**Task description**.
Check every line of the entries that follow, and copy the ones containing "backbone".

Stored data
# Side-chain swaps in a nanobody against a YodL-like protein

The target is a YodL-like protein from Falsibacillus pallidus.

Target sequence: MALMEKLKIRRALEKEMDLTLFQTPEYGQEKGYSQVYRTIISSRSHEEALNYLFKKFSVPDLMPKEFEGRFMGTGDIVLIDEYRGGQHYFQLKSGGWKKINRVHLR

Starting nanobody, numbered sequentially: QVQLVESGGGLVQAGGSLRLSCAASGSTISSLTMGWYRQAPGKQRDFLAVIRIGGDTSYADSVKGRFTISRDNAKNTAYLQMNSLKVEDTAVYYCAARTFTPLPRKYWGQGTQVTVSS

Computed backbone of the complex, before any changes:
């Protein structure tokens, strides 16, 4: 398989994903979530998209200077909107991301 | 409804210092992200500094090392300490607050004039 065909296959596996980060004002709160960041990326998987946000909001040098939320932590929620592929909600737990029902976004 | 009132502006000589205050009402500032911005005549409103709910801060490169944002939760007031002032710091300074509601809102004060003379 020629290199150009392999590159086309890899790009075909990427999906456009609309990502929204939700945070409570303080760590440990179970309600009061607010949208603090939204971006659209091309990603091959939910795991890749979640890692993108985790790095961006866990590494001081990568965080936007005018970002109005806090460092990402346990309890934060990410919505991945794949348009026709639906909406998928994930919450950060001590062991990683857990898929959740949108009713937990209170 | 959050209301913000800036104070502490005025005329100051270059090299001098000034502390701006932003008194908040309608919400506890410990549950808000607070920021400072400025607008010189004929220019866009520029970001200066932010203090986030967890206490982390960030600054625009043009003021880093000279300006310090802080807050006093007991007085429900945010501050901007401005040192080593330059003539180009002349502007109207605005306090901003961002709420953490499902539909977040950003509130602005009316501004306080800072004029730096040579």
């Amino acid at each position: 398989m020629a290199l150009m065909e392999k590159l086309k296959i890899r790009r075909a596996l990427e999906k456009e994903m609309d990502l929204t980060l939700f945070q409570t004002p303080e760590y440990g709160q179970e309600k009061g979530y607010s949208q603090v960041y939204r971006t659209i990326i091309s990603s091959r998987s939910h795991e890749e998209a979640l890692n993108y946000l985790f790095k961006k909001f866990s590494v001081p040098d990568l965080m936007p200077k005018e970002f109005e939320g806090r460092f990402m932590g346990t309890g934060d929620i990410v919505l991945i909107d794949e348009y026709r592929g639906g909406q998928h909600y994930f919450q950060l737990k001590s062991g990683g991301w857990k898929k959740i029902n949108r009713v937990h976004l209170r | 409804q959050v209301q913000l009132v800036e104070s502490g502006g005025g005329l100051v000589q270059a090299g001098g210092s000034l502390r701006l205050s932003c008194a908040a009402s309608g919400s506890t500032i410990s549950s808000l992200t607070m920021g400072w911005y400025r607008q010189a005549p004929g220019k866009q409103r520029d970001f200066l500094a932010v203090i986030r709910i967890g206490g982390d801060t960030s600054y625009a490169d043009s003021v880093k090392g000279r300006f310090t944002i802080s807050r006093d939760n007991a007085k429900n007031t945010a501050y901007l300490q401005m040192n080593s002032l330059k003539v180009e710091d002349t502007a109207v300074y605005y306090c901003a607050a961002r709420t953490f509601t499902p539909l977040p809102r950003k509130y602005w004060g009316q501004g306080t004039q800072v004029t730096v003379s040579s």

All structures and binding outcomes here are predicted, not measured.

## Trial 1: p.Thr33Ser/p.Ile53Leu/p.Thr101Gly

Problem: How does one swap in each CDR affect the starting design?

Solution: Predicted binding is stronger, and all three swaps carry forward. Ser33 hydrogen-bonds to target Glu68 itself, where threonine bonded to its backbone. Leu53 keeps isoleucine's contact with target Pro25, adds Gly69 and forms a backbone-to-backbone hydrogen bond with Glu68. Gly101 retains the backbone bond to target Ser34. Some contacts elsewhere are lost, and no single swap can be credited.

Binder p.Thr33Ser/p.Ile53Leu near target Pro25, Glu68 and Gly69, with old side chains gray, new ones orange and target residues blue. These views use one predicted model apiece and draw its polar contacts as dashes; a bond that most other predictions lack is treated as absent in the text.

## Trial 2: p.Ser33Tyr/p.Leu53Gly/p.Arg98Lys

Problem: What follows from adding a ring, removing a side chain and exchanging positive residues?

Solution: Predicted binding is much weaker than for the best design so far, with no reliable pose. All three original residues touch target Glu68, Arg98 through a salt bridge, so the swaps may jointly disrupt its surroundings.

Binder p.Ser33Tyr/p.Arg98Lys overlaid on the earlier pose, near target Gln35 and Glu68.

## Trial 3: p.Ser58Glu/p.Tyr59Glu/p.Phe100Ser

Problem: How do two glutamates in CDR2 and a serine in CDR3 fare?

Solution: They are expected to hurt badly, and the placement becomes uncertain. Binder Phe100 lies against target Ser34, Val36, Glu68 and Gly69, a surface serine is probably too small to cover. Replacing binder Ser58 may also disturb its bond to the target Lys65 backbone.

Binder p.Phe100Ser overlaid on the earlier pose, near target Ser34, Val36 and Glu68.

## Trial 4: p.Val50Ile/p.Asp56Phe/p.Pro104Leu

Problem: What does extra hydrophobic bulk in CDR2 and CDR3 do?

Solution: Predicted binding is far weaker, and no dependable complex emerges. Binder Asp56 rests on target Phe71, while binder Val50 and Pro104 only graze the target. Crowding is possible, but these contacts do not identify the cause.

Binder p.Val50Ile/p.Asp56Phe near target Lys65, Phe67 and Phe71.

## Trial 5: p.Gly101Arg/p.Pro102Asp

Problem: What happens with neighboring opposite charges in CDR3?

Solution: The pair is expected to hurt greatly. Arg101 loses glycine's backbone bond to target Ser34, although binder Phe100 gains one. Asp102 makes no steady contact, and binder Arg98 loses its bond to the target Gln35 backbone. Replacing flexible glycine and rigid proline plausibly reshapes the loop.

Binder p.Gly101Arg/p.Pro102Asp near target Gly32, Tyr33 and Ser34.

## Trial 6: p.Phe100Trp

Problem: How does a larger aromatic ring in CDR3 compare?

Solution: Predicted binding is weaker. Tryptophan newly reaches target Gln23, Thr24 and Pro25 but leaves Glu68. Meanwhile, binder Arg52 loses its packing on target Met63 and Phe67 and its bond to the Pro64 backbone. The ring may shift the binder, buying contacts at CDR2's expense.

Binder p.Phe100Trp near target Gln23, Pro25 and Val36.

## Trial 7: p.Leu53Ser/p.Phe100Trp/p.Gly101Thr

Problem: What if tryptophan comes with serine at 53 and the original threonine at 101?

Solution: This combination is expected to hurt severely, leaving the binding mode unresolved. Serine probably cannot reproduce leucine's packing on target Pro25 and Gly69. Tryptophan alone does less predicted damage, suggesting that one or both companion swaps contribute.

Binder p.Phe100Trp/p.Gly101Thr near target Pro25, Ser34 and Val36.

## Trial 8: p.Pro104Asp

**Task result**.
Computed backbone of the complex, before any changes:
Solution: Predicted binding is stronger, and all three swaps carry forward. Ser33 hydrogen-bonds to target Glu68 itself, where threonine bonded to its backbone. Leu53 keeps isoleucine's contact with target Pro25, adds Gly69 and forms a backbone-to-backbone hydrogen bond with Glu68. Gly101 retains the backbone bond to target Ser34. Some contacts elsewhere are lost, and no single swap can be credited.
Solution: They are expected to hurt badly, and the placement becomes uncertain. Binder Phe100 lies against target Ser34, Val36, Glu68 and Gly69, a surface serine is probably too small to cover. Replacing binder Ser58 may also disturb its bond to the target Lys65 backbone.
Solution: The pair is expected to hurt greatly. Arg101 loses glycine's backbone bond to target Ser34, although binder Phe100 gains one. Asp102 makes no steady contact, and binder Arg98 loses its bond to the target Gln35 backbone. Replacing flexible glycine and rigid proline plausibly reshapes the loop.
Solution: Predicted binding is weaker. Tryptophan newly reaches target Gln23, Thr24 and Pro25 but leaves Glu68. Meanwhile, binder Arg52 loses its packing on target Met63 and Phe67 and its bond to the Pro64 backbone. The ring may shift the binder, buying contacts at CDR2's expense.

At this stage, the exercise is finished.